Assignment: Once the line with "Glutamate (orange) in" is found in the entries below, print it and each following line exactly, stopping after the line with "User: What about glycine in place of Glu55?"; print nothing else.

#### Listed entries ####

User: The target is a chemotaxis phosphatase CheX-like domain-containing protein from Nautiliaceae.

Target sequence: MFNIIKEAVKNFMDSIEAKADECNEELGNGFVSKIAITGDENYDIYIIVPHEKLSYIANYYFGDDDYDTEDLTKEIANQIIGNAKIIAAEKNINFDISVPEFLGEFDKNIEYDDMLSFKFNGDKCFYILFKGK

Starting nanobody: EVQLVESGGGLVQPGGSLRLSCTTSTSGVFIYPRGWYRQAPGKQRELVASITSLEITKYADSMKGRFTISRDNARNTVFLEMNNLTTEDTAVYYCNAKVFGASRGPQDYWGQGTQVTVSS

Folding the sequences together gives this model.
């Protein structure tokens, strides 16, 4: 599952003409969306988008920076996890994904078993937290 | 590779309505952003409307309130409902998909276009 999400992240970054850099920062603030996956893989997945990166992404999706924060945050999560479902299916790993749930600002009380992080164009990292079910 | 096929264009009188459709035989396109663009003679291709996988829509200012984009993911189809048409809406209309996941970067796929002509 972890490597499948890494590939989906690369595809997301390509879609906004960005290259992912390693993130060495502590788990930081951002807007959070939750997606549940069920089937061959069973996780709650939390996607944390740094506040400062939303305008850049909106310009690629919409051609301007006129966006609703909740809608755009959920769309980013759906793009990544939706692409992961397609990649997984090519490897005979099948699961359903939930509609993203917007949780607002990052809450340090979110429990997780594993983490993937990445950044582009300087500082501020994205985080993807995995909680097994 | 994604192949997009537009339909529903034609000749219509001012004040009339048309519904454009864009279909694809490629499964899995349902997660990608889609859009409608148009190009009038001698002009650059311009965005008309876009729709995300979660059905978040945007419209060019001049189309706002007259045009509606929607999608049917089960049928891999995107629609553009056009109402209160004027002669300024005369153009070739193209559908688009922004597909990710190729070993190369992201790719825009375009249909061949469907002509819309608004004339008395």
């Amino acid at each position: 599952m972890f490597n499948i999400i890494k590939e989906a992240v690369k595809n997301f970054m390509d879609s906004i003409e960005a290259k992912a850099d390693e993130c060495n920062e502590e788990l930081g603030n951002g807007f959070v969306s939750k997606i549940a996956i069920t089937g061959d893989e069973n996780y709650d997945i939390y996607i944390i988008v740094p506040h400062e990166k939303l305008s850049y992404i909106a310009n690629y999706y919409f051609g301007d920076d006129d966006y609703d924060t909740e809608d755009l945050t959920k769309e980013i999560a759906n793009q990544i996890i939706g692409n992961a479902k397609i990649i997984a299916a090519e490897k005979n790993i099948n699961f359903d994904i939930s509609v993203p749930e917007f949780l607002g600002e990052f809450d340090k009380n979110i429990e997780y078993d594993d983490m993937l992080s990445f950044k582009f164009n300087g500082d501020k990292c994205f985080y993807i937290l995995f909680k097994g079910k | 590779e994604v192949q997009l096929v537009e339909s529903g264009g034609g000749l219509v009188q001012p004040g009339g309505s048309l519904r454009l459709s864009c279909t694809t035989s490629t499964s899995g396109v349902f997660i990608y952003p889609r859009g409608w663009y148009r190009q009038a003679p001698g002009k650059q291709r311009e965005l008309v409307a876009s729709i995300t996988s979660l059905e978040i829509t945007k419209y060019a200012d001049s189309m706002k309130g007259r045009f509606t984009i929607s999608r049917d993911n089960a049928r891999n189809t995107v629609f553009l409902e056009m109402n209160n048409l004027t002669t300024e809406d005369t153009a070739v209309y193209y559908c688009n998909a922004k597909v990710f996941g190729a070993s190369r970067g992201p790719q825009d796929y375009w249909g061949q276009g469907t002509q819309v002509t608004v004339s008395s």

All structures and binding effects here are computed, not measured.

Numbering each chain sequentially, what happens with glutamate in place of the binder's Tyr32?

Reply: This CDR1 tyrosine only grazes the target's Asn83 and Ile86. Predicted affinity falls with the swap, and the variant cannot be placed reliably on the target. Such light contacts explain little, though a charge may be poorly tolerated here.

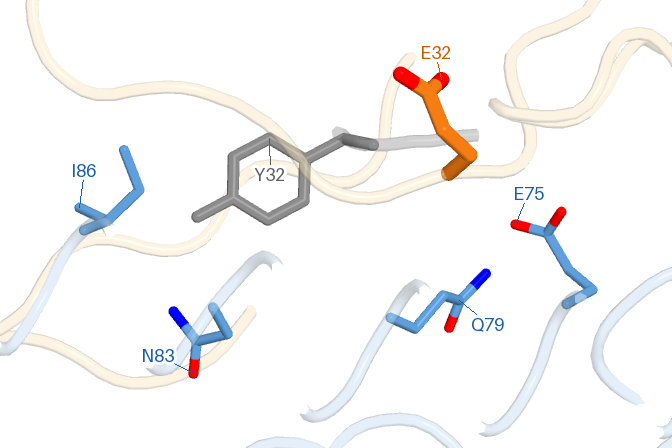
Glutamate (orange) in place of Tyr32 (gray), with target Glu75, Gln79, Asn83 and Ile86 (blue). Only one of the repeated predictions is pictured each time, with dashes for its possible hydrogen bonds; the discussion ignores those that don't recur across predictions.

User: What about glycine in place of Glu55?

####
#### Listed entries ####

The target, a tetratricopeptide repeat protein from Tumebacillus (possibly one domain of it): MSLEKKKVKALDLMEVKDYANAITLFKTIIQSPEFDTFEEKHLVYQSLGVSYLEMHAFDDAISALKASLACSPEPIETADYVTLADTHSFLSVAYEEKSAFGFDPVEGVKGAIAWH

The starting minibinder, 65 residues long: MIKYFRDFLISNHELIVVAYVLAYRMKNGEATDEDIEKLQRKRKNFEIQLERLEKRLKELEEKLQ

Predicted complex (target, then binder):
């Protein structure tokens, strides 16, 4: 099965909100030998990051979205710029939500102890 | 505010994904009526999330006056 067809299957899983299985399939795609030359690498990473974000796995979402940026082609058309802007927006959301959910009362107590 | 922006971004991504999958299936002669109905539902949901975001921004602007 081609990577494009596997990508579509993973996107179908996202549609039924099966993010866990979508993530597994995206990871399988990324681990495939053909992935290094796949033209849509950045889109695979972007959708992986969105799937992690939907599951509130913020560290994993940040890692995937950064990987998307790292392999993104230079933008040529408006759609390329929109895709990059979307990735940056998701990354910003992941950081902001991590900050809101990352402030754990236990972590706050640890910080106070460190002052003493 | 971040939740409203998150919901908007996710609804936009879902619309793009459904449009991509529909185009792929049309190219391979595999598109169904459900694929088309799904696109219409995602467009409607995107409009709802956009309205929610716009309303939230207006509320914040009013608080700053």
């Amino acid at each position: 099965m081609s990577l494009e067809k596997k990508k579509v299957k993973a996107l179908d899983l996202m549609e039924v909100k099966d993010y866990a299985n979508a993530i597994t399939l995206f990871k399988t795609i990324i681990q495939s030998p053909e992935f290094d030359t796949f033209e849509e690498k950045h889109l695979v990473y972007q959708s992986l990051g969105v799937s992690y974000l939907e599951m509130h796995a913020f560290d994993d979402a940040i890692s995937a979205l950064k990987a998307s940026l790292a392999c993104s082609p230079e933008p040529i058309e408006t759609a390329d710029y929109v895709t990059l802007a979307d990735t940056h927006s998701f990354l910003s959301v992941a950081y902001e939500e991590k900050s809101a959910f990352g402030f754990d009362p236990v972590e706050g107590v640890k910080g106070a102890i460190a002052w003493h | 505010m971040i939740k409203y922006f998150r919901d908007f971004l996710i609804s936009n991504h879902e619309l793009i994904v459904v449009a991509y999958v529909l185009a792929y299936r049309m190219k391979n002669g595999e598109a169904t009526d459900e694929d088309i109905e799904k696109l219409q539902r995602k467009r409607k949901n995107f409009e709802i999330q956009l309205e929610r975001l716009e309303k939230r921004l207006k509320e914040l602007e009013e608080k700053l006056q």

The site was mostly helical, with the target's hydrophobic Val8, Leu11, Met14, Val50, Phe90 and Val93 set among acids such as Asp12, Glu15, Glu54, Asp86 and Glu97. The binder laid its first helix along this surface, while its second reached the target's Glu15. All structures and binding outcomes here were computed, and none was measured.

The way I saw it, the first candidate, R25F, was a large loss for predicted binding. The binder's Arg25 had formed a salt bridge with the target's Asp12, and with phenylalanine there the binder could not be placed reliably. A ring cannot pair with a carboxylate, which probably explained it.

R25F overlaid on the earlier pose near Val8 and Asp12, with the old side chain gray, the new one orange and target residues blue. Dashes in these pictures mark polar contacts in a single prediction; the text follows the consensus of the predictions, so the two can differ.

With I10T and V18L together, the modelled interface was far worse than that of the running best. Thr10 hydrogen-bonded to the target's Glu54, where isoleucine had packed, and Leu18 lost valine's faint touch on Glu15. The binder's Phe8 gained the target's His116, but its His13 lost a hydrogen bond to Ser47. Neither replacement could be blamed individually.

####

Exercise solution:
Glutamate (orange) in place of Tyr32 (gray), with target Glu75, Gln79, Asn83 and Ile86 (blue). Only one of the repeated predictions is pictured each time, with dashes for its possible hydrogen bonds; the discussion ignores those that don't recur across predictions.

User: What about glycine in place of Glu55?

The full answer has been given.